Never committed love or time,
shared dreams of the body
nor surrendered language—
Yet had you waited for me this long
on the same deck?
Like a season
nailed onto the wall of earth by some god,
had you stood unmoving
in the summer heat
and salty winds
echoing the same sea?
Many have come later in search of me—
animals, birds, fishes,
a defeated king,
corpses of toys that lost their child,
long kisses of the wind
blown into the darkness,
anchored stars waiting for their turn,
the rain.
Like lightning on the earth
time has shimmered through my bones
unknown by day and night.
Water mountains blooming wild,
shivering soil,
the madness coursing through
the flooded arteries of Periyar—
I still jolt awake
at those memories.
4
Did you confuse
the mouth of the broken pot with bangles?
Did you decipher
the scribblings of the mad foreigner to be a new language?
Dear Mr. Historian,
if you are done seducing the tourists
please be seated
to listen to this song:
As the King for the foreign deity[3]
Decreed to build a temple mighty
With the same sweat and spirit
That we set straight in merit
Ploughing sand, lifting stone and timber in mass
Building walls, fitting solid doors in brass,
The royal caste in a grand manner
Stood adorned under greed’s banner.
The lower caste soon stepped far aside
Cowering at the ‘eternal dharma’ beside
Those spaces vacated by the untouchables
Then claimed by the insatiable feudal men.

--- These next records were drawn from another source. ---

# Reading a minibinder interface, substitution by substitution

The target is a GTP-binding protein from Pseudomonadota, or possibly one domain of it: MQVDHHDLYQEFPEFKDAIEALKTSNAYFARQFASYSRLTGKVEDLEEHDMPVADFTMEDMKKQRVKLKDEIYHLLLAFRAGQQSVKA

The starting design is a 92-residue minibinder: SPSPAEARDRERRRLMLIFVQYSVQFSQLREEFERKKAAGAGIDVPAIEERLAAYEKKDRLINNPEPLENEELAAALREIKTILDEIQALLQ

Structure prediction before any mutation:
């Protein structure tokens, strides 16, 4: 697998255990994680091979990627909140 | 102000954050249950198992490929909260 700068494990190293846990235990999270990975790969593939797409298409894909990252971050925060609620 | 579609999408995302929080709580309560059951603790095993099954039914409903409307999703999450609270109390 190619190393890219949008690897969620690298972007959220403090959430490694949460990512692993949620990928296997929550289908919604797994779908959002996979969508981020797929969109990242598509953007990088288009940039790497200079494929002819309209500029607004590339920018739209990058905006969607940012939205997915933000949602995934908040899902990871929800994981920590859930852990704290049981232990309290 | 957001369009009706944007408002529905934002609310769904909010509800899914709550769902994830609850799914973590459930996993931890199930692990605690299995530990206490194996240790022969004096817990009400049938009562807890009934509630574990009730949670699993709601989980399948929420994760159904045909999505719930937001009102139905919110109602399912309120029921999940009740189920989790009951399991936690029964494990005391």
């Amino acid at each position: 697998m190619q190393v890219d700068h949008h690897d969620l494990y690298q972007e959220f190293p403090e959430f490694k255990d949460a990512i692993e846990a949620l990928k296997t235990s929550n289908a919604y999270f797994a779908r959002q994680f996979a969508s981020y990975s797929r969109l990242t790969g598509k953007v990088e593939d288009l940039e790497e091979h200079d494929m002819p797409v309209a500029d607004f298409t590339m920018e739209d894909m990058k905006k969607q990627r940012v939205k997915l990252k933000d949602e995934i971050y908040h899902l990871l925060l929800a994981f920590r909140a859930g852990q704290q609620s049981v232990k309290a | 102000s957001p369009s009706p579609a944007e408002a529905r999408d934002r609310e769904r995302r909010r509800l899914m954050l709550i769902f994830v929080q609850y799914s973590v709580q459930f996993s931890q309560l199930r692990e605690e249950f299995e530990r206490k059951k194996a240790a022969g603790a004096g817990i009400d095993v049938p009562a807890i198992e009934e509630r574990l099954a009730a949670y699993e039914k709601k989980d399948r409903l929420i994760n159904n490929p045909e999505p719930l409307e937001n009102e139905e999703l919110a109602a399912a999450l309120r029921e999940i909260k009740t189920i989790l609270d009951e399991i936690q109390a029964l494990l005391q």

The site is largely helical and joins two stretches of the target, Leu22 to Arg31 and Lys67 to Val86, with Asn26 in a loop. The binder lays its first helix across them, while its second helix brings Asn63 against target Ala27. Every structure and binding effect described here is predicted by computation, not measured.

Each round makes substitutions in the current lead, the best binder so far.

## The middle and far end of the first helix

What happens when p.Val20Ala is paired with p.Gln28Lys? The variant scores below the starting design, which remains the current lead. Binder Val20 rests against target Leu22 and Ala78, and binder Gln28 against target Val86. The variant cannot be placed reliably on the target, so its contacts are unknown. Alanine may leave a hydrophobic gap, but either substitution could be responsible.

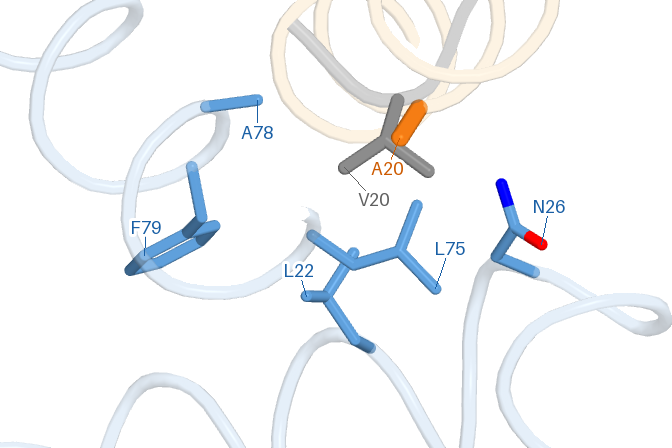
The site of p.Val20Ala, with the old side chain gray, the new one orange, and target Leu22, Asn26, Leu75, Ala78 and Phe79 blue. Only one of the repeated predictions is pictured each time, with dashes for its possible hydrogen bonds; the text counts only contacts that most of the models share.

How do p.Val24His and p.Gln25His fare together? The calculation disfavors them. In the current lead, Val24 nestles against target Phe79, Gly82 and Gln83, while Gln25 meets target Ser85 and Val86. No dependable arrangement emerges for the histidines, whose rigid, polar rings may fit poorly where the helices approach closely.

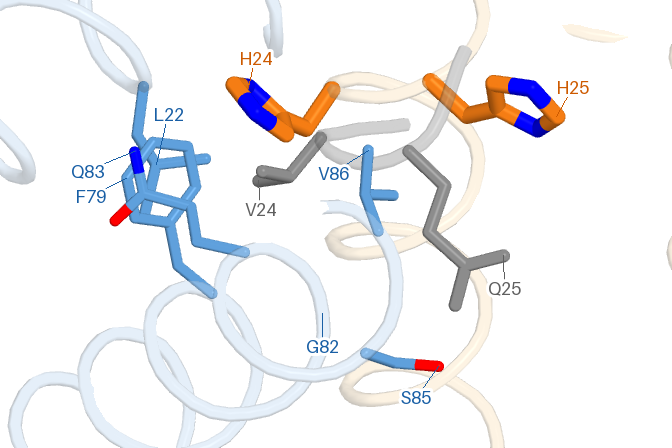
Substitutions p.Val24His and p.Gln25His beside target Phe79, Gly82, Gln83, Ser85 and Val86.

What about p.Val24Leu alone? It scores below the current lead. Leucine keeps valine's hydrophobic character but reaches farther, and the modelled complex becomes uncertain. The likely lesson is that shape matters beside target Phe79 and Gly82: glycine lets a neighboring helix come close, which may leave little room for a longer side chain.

Parting the grating sea with rowing oars
Under the warmth that the summer sun pours.
In the raging winds on the wooden vessel
The goddess sways in tune with the waves’ whistle
Wearing the sacred sword and chilamb[4] chiming
The devotees utter the fucking song[5], dancing—
The procession goes on with the mother god blessing
She sinks down, the navel of the land caressing
As an offering once a Portuguese sailor
Sent a bell for the goddess in valour.
Its resounding knell became the music of the world
And on it is written in praise of his Lord,
SEIA OSANTISSIMO NOME DEIESVS LOVVADO[6]—
The bell’s untold story remains in the temple.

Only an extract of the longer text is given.